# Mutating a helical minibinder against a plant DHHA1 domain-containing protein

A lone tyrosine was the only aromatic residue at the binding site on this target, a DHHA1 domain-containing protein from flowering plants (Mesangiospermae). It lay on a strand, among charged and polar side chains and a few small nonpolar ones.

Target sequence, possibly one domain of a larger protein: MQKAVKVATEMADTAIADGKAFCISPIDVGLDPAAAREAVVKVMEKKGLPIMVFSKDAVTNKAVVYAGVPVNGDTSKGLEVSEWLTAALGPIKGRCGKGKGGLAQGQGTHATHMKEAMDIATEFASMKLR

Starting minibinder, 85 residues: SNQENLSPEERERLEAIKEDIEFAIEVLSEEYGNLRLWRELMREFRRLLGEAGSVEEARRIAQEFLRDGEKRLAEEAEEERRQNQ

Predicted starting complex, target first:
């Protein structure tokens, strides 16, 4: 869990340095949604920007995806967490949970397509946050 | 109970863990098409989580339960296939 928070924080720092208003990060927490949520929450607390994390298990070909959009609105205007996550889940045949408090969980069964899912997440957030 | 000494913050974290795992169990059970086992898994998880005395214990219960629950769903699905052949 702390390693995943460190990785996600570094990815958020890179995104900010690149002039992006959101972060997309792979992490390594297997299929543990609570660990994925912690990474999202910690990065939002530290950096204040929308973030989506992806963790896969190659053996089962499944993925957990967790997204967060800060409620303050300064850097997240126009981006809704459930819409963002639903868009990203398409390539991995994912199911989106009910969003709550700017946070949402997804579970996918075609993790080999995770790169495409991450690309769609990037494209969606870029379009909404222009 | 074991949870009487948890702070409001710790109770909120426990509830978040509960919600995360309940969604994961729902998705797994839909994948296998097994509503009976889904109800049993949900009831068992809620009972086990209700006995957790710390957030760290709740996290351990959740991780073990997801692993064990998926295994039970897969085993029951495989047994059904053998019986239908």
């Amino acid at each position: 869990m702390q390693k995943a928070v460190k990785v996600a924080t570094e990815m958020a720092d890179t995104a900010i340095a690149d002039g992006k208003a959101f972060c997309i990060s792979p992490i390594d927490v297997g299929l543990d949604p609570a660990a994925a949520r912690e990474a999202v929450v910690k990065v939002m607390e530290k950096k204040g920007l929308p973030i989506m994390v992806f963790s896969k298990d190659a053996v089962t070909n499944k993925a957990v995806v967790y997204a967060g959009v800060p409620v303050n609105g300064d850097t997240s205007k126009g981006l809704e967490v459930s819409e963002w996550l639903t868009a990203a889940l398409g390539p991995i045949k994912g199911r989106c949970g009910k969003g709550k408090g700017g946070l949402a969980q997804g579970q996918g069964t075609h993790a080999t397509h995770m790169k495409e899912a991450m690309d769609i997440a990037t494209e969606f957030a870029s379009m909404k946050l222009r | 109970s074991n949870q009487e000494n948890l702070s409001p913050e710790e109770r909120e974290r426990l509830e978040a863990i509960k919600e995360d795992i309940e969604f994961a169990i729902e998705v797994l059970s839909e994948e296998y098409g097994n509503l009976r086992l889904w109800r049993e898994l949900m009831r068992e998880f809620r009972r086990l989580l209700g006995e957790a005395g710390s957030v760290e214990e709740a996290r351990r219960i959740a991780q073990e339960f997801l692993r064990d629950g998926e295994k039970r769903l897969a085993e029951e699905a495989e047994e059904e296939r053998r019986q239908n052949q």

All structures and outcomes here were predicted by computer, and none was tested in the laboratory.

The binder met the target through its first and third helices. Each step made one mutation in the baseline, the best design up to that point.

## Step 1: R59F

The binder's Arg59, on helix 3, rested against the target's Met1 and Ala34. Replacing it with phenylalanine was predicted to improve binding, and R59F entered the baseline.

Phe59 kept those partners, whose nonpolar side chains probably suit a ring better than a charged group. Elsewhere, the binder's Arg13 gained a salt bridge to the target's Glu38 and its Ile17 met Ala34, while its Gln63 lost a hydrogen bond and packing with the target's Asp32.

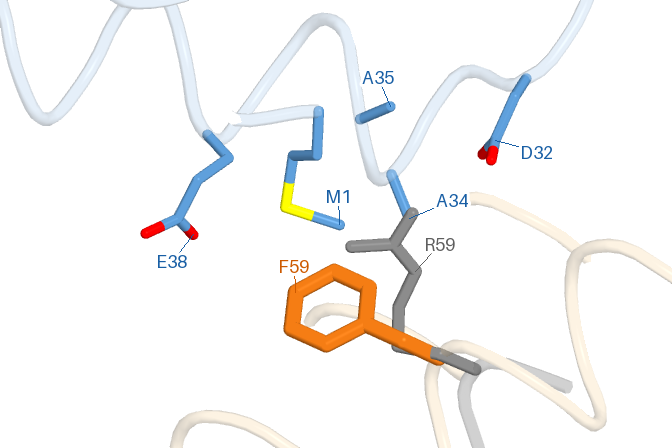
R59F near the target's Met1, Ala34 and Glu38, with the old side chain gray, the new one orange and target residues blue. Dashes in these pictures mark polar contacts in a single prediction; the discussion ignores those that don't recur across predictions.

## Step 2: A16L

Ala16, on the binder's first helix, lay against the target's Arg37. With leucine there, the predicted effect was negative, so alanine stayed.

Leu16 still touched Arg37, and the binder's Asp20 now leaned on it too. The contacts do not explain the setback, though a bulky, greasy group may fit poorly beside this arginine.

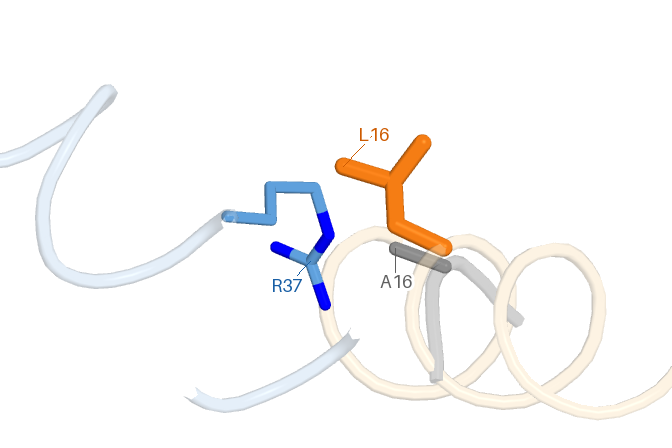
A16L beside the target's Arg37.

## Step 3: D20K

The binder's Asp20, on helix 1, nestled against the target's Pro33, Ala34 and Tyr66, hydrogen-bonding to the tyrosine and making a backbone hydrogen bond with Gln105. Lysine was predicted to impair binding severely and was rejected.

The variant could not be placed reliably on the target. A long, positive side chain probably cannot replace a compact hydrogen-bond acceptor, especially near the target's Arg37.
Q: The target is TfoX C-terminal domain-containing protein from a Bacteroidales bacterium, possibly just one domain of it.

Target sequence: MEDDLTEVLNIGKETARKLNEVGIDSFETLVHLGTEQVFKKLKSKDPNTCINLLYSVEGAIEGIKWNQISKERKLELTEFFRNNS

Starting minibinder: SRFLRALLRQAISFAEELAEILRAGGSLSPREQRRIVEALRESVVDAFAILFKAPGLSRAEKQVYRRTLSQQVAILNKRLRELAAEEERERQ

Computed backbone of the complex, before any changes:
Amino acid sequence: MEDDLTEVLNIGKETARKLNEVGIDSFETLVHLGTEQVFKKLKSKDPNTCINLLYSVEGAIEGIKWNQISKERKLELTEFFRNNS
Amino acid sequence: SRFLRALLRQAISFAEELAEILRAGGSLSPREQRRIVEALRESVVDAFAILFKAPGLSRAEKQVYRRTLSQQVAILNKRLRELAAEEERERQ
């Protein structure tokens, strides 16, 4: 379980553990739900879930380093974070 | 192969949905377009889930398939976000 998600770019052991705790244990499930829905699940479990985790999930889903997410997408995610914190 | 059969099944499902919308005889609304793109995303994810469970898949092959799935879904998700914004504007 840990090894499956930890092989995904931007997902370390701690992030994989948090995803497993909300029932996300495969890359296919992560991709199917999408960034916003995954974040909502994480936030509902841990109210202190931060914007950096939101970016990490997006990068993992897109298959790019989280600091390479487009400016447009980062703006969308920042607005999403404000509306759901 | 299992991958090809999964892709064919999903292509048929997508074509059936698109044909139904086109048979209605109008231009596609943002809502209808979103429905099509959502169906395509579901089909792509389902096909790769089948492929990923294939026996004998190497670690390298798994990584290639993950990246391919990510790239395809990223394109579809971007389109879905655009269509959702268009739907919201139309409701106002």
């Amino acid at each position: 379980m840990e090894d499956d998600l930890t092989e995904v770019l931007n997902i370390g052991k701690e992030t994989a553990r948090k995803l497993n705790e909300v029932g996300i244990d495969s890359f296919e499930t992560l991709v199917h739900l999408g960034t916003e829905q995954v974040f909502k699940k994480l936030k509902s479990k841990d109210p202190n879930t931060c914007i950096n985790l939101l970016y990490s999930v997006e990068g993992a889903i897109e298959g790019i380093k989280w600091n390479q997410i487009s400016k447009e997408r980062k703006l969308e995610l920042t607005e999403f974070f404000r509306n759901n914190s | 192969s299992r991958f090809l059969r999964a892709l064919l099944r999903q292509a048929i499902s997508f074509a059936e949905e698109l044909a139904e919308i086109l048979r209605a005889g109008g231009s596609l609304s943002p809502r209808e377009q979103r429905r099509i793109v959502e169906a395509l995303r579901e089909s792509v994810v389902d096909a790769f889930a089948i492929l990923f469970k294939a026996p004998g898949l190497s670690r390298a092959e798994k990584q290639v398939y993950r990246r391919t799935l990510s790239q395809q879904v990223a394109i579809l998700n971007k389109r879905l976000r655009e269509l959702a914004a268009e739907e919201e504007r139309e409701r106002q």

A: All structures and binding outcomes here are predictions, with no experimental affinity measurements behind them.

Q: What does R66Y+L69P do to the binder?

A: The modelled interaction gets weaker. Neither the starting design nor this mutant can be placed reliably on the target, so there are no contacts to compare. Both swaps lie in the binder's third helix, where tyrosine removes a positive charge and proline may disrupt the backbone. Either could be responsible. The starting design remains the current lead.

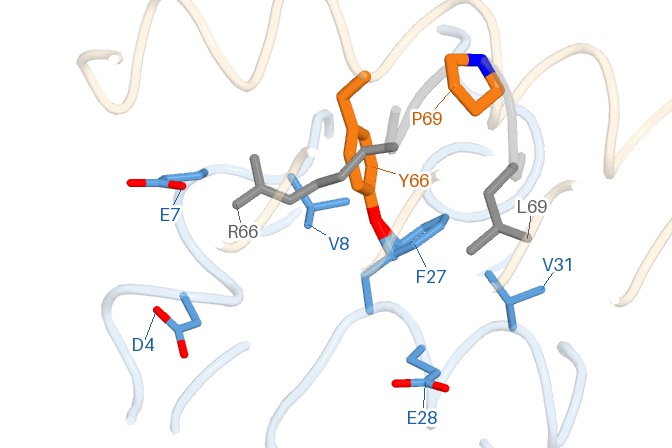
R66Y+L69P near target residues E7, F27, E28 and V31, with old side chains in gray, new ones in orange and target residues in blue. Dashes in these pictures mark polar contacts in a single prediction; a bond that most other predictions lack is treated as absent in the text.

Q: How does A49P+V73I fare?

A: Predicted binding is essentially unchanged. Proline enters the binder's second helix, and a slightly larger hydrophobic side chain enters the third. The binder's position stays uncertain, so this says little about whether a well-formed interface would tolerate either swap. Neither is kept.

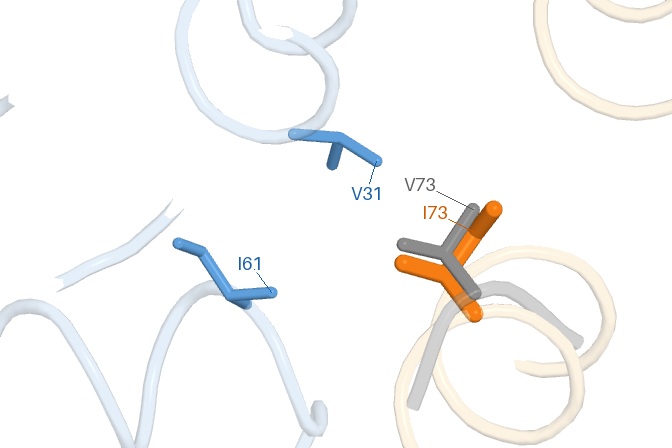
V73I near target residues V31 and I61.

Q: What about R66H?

::::::::::

> Work to be completed: Gather up every line from the listing above in which the word "does" occurs.

> Response to this exercise:
Q: What does R66Y+L69P do to the binder?
Q: How does A49P+V73I fare?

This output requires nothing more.